[Records excerpted from a collection]
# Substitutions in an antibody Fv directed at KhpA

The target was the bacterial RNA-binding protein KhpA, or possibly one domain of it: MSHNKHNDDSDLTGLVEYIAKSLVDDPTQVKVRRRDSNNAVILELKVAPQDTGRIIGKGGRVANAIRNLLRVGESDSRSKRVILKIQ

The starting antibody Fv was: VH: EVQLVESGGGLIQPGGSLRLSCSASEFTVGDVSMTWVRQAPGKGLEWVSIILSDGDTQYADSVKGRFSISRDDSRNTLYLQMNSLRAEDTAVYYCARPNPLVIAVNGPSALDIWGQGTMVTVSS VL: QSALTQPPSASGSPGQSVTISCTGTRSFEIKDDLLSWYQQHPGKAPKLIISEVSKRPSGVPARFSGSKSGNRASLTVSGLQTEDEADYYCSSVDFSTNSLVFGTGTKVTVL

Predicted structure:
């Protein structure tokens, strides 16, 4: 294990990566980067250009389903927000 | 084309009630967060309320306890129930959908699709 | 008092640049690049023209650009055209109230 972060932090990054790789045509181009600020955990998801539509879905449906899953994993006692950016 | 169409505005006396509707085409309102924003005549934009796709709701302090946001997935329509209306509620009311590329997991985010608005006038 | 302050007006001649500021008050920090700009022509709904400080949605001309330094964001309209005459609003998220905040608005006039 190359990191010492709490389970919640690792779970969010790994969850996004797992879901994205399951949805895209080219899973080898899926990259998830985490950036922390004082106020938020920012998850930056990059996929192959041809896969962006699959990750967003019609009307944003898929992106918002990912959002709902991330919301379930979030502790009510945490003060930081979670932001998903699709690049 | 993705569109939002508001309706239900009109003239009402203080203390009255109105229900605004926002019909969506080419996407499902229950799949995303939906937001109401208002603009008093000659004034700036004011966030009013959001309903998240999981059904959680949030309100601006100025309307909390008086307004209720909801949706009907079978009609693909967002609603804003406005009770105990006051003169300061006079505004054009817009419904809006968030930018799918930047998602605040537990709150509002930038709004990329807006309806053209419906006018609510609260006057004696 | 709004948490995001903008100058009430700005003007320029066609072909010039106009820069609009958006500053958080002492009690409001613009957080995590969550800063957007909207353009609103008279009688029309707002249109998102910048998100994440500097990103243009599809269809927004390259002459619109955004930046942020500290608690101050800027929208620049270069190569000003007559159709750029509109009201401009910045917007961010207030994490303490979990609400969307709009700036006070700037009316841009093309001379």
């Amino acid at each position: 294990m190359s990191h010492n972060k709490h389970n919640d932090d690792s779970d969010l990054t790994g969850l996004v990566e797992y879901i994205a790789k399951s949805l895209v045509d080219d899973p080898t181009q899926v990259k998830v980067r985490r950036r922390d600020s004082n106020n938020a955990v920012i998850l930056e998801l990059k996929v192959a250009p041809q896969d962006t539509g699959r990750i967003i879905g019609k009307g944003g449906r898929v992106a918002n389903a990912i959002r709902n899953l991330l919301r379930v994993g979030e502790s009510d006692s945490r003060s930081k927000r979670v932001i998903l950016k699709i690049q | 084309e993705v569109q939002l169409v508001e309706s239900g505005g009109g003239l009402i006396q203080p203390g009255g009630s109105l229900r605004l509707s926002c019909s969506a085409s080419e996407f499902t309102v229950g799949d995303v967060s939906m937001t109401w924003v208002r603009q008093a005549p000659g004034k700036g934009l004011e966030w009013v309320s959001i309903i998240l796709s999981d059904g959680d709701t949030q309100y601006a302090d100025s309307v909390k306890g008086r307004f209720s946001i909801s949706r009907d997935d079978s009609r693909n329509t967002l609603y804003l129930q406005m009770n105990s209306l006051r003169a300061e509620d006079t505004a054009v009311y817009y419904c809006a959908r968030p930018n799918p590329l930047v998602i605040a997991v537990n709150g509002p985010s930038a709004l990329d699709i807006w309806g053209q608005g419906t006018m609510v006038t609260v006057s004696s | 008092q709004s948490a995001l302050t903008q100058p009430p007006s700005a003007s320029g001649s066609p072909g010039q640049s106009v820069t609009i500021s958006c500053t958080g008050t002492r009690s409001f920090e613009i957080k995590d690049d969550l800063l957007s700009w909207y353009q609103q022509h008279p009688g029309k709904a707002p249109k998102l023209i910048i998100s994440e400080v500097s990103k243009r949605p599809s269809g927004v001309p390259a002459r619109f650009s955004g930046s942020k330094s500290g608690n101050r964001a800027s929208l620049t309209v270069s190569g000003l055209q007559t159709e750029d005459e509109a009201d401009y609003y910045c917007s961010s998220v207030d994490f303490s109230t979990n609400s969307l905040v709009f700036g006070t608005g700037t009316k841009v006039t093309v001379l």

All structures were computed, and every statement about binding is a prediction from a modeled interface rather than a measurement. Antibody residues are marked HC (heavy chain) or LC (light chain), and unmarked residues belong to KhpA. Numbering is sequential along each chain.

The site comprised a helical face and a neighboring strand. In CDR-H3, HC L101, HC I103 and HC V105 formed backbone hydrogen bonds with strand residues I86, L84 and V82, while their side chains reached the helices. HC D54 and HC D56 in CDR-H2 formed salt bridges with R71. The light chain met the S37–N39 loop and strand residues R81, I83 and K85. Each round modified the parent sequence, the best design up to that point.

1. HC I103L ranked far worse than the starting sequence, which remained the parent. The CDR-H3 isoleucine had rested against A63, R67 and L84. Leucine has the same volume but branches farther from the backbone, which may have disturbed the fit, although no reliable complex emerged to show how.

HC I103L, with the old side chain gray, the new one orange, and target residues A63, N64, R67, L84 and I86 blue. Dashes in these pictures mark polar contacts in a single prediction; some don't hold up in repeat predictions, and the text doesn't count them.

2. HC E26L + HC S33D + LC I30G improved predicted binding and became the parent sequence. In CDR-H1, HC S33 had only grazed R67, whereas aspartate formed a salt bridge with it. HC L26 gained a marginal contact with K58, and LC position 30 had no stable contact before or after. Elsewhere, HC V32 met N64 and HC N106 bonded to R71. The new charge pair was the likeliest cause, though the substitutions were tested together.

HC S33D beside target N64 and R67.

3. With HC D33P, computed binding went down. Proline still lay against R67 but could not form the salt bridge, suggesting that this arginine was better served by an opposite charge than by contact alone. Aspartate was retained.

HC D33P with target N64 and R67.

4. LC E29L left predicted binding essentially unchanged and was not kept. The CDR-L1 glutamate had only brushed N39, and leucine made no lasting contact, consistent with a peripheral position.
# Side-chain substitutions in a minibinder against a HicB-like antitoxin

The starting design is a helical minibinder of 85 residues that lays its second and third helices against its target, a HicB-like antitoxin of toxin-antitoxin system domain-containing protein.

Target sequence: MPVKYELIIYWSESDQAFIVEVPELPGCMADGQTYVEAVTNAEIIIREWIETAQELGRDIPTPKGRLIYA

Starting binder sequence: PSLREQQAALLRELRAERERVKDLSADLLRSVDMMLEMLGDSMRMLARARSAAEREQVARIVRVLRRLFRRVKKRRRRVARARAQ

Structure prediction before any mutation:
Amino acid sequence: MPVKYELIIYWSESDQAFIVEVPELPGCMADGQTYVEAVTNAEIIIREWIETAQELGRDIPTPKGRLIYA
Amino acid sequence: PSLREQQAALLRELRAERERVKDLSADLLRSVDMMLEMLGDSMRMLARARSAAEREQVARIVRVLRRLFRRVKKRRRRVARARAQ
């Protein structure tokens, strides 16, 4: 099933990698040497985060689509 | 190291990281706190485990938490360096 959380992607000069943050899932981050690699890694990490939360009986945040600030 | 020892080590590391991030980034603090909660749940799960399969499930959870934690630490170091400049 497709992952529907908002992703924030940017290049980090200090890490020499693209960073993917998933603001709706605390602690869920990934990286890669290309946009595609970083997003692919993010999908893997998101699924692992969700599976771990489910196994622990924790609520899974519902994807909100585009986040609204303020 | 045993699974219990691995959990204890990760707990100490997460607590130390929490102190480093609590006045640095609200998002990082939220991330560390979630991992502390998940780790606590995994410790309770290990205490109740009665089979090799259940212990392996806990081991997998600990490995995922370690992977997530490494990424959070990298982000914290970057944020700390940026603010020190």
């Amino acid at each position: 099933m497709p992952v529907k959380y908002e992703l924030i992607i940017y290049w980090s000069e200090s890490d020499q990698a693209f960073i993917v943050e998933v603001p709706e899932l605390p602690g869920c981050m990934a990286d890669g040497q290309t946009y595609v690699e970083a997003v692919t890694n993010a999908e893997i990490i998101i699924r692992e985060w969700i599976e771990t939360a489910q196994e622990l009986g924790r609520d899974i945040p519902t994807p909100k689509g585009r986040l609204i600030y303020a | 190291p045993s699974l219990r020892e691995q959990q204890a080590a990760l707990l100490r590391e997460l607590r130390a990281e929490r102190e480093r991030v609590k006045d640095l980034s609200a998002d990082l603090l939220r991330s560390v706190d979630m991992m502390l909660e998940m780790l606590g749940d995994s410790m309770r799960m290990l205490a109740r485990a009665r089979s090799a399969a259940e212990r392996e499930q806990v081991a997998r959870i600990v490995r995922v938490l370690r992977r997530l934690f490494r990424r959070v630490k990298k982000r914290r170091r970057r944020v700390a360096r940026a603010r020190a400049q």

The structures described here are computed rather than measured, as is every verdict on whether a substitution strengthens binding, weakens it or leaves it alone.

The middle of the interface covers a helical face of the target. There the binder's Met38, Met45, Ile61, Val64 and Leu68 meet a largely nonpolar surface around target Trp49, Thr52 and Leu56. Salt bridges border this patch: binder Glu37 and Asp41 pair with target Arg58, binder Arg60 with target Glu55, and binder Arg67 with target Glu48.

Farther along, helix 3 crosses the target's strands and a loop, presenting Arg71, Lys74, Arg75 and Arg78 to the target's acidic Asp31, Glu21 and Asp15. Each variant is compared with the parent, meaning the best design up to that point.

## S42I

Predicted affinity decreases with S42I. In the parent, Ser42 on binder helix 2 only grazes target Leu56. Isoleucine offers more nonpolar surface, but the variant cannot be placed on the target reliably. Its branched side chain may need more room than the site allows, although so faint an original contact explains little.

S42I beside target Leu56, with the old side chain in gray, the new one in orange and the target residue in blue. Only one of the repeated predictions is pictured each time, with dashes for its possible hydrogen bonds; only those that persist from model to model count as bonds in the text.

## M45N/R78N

Your task: Could you write out, exactly as they stand, only the lines above that begin at the line with "HC S33D beside target N64 and R67." and stop after the line with "4. LC E29L left"?

Answer to this exercise:
HC S33D beside target N64 and R67.

3. With HC D33P, computed binding went down. Proline still lay against R67 but could not form the salt bridge, suggesting that this arginine was better served by an opposite charge than by contact alone. Aspartate was retained.

HC D33P with target N64 and R67.

4. LC E29L left predicted binding essentially unchanged and was not kept. The CDR-L1 glutamate had only brushed N39, and leucine made no lasting contact, consistent with a peripheral position.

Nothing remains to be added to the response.